While the fate of Southwestern State Hospital property remains in limbo, a new possibility surfaced at a Tuesday meeting of Thomas County commissioners.
Addressing Thomas County Sheriff Carlton Powell, Commissioner Merrill Baker said he had heard the Veterans Administration (VA) might be interested in the facility for military personnel.
“Your guess is as good as mine,” Powell responded.
The sheriff, who also has heard about the possibility of VA use, said such a facility would be great for the community and citizens.
Powell suggested talking to U.S. congressmen and senators.
“Maybe that would be a good thing for you all as commissioners to do,” Powell told the board.
Frank Berry, Georgia Department of Behavioral Health & Developmental Disabilities (GDBHDD), said last week in Thomasville state officials and community leaders would meet in a couple of weeks to discuss what will become of the property.
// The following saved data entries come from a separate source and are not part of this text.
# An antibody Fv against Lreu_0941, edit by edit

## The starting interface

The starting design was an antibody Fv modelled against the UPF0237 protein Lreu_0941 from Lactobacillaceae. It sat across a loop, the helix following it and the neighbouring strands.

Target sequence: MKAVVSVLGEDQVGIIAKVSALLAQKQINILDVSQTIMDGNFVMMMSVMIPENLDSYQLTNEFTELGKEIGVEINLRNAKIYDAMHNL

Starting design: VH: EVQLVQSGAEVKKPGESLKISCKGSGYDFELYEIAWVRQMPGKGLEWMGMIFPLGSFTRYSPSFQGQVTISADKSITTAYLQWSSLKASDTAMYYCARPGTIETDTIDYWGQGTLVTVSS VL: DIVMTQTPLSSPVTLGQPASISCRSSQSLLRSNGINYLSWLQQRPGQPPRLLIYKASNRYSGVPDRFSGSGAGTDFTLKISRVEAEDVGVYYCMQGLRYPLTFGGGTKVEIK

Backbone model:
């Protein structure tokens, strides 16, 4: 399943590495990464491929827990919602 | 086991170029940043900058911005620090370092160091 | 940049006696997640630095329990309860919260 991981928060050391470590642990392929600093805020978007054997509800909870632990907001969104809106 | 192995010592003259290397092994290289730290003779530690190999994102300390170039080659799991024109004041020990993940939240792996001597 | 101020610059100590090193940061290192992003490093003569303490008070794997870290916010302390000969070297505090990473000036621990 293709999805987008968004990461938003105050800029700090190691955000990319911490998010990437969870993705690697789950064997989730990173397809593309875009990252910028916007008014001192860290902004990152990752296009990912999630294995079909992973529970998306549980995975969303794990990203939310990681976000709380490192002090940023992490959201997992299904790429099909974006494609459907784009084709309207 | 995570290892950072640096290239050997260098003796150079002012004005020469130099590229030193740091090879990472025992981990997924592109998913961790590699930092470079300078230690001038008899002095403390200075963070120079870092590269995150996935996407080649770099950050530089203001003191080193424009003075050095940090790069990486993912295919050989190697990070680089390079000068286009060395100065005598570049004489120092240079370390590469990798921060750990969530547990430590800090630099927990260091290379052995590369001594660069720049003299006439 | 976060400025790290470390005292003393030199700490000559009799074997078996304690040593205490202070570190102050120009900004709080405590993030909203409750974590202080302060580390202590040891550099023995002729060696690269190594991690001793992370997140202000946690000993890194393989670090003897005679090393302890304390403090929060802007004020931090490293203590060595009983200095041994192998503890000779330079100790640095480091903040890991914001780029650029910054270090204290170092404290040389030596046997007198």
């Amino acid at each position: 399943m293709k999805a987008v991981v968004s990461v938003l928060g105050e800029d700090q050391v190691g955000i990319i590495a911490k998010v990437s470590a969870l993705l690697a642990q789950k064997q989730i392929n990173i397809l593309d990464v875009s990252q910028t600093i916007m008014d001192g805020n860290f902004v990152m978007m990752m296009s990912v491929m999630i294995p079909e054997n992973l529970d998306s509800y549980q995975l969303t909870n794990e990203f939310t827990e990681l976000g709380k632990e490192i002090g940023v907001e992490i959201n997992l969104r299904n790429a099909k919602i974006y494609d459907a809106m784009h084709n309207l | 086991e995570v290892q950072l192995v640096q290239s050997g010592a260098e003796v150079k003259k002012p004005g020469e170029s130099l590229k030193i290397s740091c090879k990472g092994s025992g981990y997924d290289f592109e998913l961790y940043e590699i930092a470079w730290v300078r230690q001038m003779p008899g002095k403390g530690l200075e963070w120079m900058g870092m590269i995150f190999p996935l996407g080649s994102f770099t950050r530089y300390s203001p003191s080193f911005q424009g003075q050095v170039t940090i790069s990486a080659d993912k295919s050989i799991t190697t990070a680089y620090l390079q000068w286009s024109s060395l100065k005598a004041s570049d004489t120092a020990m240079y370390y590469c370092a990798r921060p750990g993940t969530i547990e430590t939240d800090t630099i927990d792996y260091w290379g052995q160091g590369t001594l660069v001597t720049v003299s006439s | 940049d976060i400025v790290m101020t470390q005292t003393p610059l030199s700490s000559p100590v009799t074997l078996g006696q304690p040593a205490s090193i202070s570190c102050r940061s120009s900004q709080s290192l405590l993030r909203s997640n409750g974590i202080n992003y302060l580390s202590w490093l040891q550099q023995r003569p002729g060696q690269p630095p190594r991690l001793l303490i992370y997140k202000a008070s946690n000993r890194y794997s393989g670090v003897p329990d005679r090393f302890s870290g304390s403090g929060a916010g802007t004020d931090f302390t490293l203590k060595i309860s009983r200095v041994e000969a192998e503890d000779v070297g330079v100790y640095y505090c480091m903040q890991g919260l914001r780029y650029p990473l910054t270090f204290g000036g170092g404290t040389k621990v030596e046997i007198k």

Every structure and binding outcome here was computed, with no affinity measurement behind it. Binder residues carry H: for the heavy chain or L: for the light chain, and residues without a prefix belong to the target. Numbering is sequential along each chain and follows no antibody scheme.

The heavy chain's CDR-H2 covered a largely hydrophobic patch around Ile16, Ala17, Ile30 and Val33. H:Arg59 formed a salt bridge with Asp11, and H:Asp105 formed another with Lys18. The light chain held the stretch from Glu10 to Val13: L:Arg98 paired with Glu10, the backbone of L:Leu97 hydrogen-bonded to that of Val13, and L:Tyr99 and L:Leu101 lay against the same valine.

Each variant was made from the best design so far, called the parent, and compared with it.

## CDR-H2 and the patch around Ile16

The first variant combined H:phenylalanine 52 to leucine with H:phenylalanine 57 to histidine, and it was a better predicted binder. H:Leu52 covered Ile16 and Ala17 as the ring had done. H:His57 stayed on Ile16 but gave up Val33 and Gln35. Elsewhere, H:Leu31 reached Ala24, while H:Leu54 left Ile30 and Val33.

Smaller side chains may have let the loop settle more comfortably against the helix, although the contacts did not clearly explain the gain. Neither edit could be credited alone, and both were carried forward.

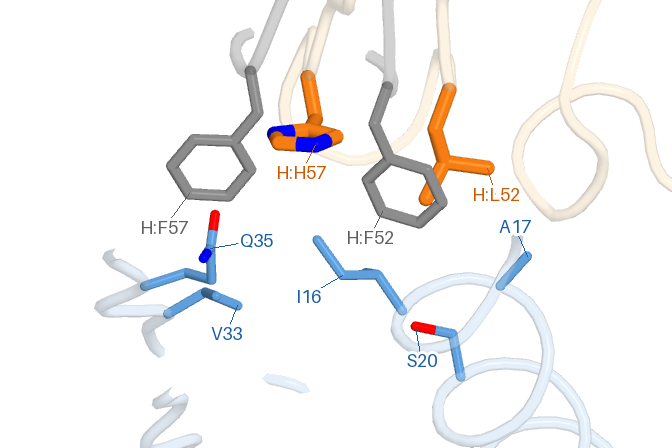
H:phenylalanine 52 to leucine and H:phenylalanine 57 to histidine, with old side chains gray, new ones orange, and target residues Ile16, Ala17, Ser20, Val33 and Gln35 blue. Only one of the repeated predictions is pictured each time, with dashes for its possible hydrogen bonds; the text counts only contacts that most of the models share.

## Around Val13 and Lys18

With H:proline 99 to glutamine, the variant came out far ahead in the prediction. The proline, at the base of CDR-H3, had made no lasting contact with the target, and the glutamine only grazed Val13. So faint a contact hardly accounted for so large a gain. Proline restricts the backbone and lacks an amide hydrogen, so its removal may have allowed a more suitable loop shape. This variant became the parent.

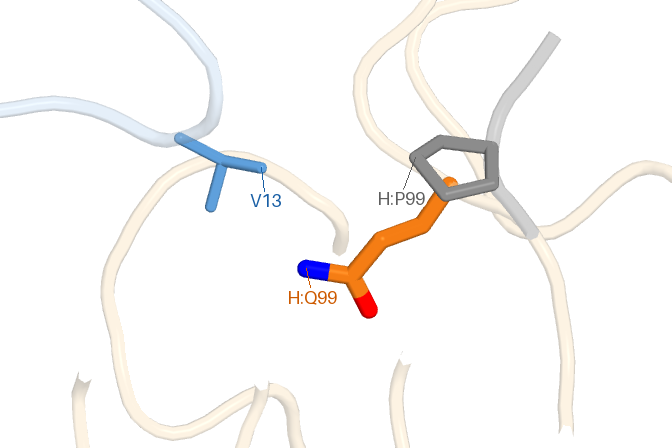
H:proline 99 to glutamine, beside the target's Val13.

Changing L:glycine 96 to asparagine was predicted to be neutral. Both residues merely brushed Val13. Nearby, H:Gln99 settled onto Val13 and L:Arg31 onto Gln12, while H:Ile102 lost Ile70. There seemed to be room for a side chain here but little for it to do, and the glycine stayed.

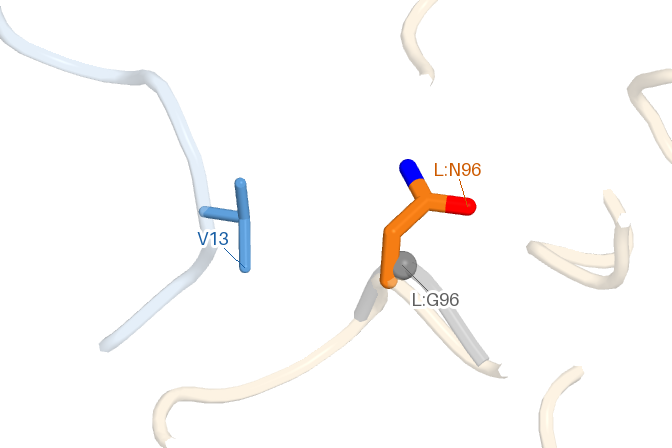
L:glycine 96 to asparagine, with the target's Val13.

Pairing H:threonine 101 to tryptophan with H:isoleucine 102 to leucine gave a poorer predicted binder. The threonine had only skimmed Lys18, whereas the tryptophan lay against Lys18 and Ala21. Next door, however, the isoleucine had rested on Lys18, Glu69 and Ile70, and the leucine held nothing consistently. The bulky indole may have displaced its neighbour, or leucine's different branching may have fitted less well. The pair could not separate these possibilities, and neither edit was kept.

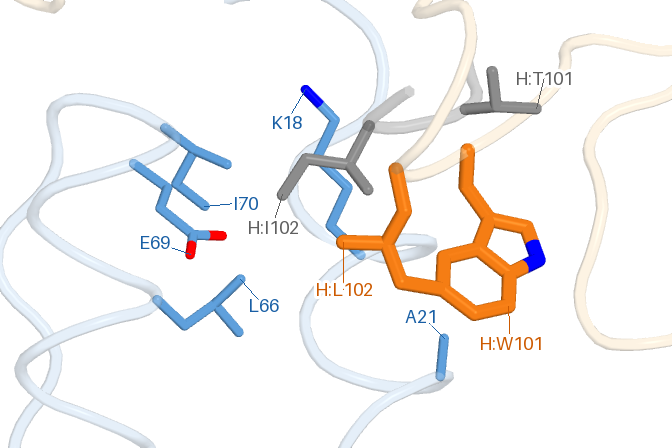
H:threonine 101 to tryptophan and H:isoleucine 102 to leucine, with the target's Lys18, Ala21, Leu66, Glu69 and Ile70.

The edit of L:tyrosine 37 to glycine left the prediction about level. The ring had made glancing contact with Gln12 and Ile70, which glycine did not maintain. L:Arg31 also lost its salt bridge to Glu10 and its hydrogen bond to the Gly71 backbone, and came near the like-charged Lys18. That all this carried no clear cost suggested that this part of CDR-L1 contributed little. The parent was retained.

Southwestern closed Dec. 31, resulting in the loss of about 650 jobs.
Thomasville Mayor Max Beverly told the Times-Enterprise Tuesday he also has heard VA rumors, but he has not been contacted.
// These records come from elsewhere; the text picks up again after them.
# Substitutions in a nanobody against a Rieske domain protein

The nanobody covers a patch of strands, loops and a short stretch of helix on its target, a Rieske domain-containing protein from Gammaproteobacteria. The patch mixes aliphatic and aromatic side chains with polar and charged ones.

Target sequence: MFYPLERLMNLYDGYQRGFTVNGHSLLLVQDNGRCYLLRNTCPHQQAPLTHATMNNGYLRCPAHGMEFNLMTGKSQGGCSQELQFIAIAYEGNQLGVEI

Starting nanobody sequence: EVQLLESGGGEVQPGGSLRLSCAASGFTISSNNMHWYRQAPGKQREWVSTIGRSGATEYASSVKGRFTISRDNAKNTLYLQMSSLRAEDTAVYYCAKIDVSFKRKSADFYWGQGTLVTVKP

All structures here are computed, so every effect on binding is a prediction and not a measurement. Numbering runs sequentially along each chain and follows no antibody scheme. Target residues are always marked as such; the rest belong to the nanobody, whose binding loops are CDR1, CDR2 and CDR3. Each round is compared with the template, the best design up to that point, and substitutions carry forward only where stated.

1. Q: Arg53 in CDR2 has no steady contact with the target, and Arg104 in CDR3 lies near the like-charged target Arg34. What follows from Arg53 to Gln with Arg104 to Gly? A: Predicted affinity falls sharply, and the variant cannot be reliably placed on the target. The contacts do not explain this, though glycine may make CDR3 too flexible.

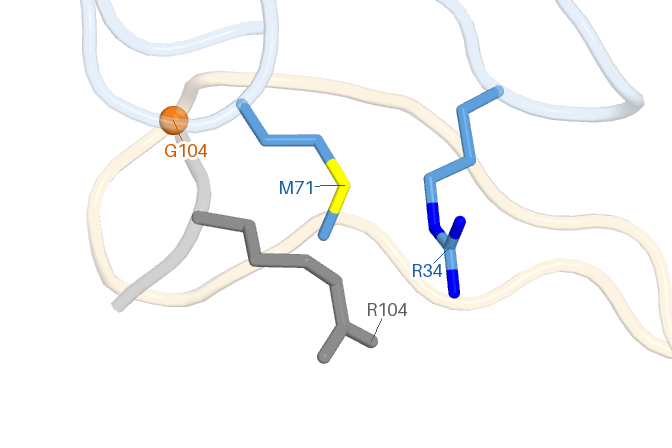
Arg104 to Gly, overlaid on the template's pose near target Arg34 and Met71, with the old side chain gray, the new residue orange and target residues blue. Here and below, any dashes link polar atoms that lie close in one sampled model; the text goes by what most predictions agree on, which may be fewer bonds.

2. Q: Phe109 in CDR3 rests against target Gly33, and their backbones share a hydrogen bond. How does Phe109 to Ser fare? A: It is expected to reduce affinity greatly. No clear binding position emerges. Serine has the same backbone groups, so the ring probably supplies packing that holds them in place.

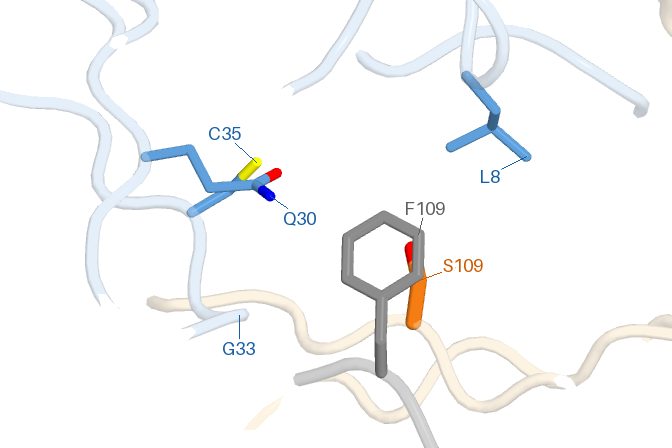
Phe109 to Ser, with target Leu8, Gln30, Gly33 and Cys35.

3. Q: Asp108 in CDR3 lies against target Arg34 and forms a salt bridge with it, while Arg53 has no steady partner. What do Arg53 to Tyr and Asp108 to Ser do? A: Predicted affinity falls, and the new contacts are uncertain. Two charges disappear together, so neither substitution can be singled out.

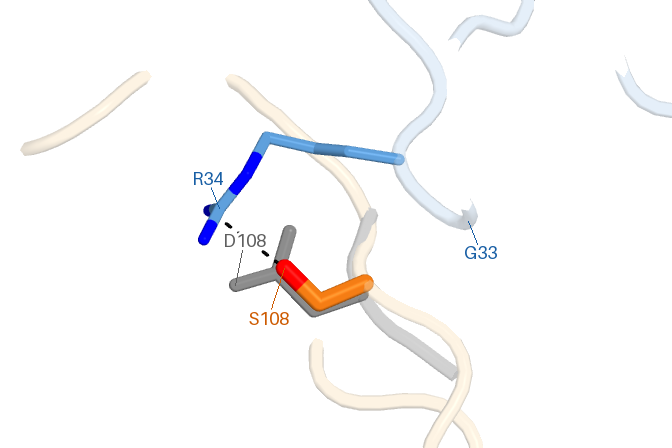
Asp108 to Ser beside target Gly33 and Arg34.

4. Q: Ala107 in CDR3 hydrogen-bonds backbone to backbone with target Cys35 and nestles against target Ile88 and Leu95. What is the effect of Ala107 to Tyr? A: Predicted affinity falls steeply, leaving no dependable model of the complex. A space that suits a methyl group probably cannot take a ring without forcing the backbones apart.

GDBHDD is not involved in a discussion of the subject, said Angelyn Dionysates, GDBHDD press secretary.
“We don’t know anything about it,” Dionysates said.
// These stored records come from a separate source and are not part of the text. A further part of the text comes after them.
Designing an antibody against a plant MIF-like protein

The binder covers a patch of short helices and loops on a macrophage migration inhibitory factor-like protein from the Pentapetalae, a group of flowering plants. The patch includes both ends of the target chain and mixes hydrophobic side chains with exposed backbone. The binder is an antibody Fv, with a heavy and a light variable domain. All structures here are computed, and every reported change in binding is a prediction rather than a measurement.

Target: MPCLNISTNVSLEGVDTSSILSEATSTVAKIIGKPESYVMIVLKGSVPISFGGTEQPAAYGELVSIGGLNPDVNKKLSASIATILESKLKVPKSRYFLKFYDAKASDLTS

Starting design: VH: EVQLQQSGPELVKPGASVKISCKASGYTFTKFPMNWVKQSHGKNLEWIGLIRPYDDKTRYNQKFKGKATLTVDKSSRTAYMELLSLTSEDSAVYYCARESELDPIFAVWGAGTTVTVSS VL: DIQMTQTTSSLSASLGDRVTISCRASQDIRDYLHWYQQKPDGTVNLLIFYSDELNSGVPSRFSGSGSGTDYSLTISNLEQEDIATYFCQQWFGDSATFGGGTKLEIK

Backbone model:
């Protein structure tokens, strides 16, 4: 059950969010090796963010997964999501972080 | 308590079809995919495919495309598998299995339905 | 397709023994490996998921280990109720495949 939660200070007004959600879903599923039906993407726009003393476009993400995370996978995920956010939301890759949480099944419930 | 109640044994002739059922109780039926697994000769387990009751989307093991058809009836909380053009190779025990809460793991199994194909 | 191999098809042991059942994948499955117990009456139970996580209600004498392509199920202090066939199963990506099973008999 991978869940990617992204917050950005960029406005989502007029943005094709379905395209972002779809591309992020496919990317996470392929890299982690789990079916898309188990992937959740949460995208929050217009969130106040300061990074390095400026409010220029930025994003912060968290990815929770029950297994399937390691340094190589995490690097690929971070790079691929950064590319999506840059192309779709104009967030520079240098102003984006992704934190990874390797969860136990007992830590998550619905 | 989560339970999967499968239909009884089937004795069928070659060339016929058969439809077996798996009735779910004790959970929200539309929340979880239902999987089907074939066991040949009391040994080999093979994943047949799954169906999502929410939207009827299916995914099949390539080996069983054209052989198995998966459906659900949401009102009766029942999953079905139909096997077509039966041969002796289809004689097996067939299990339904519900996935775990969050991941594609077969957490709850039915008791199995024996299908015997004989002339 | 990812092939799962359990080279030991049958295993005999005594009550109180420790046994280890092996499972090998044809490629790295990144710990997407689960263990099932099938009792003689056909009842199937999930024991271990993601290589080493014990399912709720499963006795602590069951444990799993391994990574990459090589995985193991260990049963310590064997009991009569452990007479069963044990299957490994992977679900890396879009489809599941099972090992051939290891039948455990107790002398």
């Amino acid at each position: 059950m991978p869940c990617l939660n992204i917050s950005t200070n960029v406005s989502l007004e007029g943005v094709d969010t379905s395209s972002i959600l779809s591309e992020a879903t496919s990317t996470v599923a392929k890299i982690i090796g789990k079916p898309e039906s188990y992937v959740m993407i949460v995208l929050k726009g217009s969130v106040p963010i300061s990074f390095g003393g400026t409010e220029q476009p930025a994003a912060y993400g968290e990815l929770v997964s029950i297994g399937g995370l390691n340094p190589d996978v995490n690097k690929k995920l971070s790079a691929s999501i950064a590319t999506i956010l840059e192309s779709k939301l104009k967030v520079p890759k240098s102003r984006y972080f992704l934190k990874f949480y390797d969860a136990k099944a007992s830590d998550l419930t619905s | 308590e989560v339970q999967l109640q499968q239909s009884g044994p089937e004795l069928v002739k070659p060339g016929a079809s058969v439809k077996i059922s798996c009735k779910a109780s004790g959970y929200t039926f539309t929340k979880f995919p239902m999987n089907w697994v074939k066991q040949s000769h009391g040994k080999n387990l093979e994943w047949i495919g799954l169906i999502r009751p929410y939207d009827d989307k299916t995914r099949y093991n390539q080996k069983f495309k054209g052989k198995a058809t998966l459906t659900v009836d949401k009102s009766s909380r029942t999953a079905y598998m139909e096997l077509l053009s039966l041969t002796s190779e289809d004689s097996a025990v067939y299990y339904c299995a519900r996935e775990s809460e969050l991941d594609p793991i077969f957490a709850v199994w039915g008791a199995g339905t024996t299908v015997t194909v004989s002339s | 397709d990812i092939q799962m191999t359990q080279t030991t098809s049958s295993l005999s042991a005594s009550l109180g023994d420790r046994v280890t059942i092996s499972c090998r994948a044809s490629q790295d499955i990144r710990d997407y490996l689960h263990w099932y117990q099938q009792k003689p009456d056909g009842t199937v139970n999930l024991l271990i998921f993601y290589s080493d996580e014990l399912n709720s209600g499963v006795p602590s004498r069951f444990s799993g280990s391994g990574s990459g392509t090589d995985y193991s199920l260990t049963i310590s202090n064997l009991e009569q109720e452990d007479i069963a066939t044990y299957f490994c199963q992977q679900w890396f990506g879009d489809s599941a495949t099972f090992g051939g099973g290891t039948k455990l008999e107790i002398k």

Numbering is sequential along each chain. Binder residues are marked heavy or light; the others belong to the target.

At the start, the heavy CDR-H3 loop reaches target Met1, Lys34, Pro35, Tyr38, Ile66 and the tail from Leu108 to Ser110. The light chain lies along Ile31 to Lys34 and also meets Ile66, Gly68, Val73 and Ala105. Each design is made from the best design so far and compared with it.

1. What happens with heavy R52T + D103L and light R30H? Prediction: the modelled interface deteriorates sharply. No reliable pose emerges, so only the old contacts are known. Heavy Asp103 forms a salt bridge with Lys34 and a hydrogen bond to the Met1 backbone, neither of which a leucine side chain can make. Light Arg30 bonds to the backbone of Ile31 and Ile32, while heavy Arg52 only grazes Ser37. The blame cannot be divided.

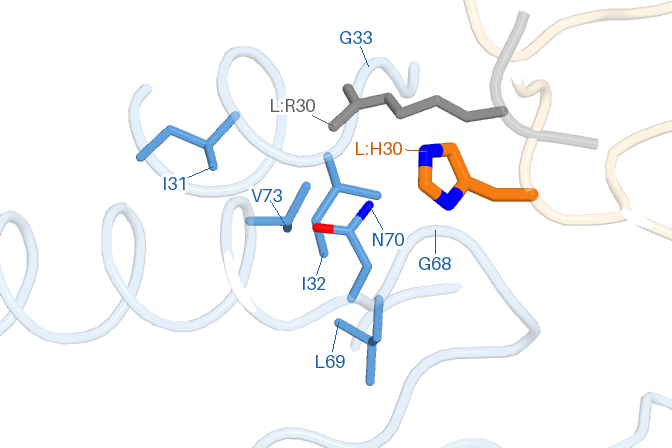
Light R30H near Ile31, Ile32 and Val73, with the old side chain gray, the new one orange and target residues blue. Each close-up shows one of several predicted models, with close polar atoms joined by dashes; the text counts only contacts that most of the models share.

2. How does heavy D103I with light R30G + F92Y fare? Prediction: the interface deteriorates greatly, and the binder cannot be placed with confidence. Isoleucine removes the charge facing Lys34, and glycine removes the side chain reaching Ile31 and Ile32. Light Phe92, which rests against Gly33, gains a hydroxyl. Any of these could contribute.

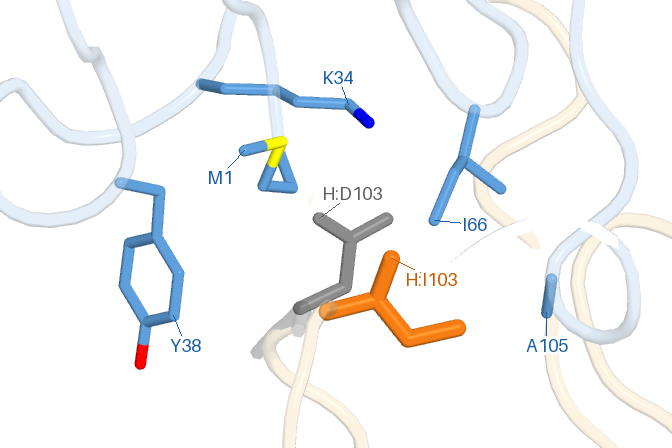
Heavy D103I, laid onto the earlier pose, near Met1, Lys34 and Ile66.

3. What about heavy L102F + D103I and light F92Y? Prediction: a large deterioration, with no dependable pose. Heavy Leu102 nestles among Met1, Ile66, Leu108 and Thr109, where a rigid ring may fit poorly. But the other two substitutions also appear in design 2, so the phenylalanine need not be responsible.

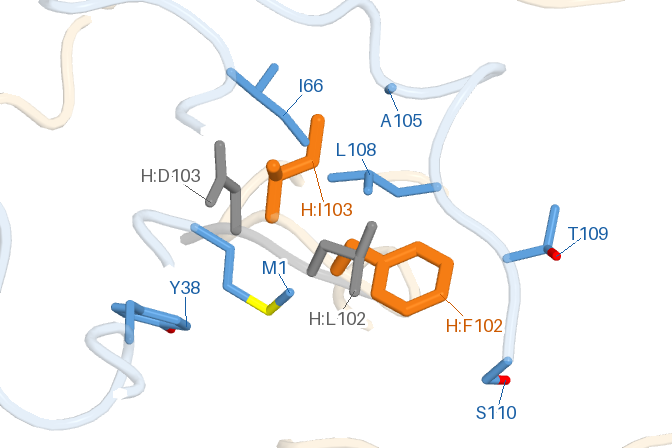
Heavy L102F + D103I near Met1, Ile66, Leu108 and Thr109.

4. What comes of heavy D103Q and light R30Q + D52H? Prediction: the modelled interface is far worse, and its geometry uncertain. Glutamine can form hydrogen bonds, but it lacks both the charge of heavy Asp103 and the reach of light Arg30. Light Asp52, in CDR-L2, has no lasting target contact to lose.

A Tuesday phone call to the Washington, D.C., office of Eighth District U.S. Congressman Austin Scott was not returned.
The Southwestern discussion arose after Roger Walker, a Thomas County citizen, addressed commissioners about the hospital closing.
Walker thinks “things will be fine in Thomas County with the closing of Southwestern.”
Crime will not increase, he said, and residents of other counties who worked at the hospital took their salaries back to their home communities to spend.
Commission Vice Chairman Ken Hickey asked the Powell about transportation of mental patients by the sheriff’s office.
“Sometimes it gets to be quite a burden,” Powell said, adding that he thinks steps are being taken to make the situation as palatable as possible.
“But the change has come,” the sheriff said.
After the commission meeting, Powell said that in a recent 24-hour period, his office transported an individual to a mental facility in Appling County and carried out prisoner transports to Montezuma, DeKalb County and Tampa and Sanford in Florida.
Mental cases the sheriff’s office is transporting out of the county are individuals who would have gone to Southwestern.
Powell said that if there is no room at the new crisis center here, mental patients must be taken elsewhere.
In March, the sheriff’s office handled 101 mental health transports, Capt. Chuck McDonald, commander of the sheriff’s office patrol division, told the Times-Enterprise.
“That’s just adults. That’s not juveniles,” McDonald explained.
The transports were to Atlanta, Columbus, Savannah, some here and some to an alcohol/drug rehabilitation facility in Valdosta.
McDonald said 60 to 65 percent of such transports are out of county.